Social Credit states that the Real Credit of a nation is what inspires confidence in that nation; confidence that one can live there without too much difficulty. The Real Credit of a country is its productive capacity, which is described as the ability to produce and deliver goods to meet the needs of the population.
Social Credit expects that Financial Credit will exactly represent Real Credit. It is therefore the productive capacity that must determine and drive the movement of finance. It is absolutely not correct that finance either commands, paralyzes or limits the capacity for production.
This is why Social Credit demands the establishment of an Office of Credit which would keep an account of national (or provincial) credit. Any production, whether of consumer goods or capital goods, would be recorded as an increase in wealth. All consumption (including destruction and depreciation) would be entered as a decrease in wealth. The change in the nation’s or province’s wealth would be calculated by a simple calculation: Production - (minus) Consumption = Net Wealth.

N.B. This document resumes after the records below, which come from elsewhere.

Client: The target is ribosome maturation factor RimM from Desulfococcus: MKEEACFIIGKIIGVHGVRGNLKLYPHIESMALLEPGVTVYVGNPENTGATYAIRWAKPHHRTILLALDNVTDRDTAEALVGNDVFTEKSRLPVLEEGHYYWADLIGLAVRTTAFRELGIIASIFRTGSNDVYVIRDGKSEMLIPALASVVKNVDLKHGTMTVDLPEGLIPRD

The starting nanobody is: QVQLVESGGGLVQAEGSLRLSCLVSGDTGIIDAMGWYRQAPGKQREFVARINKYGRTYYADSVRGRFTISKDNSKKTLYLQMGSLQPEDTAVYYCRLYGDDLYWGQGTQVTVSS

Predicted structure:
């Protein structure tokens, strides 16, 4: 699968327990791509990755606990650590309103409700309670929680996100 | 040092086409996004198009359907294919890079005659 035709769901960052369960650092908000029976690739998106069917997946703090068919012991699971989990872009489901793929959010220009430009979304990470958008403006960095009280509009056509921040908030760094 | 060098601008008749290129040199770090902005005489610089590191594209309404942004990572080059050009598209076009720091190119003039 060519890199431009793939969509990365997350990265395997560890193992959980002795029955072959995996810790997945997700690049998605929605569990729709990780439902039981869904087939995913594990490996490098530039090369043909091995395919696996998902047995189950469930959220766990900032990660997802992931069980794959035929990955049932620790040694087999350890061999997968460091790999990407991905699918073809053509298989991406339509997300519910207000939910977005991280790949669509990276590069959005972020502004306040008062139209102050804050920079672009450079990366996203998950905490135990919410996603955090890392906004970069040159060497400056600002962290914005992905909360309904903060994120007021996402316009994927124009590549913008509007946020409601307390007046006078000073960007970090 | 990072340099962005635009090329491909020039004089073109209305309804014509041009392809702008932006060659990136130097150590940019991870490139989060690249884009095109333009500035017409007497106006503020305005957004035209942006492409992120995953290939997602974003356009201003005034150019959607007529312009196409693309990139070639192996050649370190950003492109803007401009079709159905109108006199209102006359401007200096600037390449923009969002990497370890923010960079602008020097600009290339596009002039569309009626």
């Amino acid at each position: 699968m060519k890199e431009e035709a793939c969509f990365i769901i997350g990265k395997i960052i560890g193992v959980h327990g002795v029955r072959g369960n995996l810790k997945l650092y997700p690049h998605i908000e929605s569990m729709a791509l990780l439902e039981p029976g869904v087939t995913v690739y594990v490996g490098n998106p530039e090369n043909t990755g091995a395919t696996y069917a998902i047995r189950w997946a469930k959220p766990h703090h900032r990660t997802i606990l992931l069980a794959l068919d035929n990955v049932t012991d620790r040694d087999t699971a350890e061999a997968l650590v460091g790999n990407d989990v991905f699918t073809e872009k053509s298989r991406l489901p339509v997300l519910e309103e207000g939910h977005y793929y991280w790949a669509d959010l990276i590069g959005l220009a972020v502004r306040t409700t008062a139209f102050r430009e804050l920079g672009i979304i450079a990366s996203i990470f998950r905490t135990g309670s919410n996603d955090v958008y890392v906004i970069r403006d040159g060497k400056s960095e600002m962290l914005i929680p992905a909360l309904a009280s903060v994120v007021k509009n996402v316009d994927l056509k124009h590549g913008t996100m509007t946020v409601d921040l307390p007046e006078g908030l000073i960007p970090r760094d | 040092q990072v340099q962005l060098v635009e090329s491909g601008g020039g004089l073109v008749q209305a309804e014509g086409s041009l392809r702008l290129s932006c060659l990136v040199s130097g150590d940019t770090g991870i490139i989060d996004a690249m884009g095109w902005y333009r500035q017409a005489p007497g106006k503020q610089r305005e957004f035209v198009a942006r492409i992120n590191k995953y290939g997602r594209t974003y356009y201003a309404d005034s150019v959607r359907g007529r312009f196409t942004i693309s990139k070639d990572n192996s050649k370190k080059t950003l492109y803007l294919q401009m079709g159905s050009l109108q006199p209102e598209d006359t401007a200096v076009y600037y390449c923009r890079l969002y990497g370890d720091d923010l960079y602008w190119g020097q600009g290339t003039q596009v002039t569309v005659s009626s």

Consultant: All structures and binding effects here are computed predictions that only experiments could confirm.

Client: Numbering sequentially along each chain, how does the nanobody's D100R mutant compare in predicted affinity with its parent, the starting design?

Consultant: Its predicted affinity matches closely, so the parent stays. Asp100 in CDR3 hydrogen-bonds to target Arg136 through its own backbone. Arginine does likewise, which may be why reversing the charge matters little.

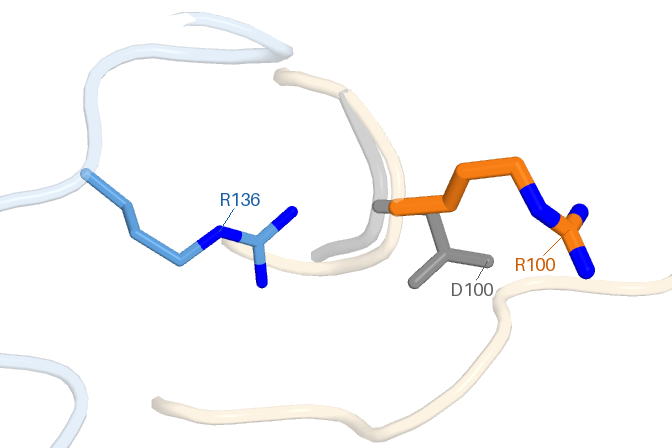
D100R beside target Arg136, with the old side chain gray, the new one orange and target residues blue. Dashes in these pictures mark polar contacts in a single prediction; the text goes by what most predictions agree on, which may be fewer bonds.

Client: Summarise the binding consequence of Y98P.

There are exceptional cases in which a country lives at the expense of another. Generally, however, production surpasses consumption and nations become more prosperous over time. It is therefore illogical to say that a nation is ‘going into debt’. Public debts are an absurdity.
When a country is increasingly prosperous, its citizens must certainly benefit. Social Credit recognizes this when it advocates a Dividend to all instead of debts and taxes to everyone.
The present financial system is vulnerable to inflation. Inflation means that prices increase.
As money is only created when a loan is issued, thereby creating a debt, it is essential that ways be found to extract from the purchasing public more money than was initially put into circulation, in order to repay the original debt plus the interest on the debt. Taxes are added to prices which serve to diminish purchasing power. Prices are increased all the way down in the productive process because not only the money to pay for manufactured goods must be recouped, but also the interest on loans must be conjured.
Social Credit would suppress this cancer, this ‘tumor on prices’, since production results in an increase in wealth, and not in an increase in indebtedness.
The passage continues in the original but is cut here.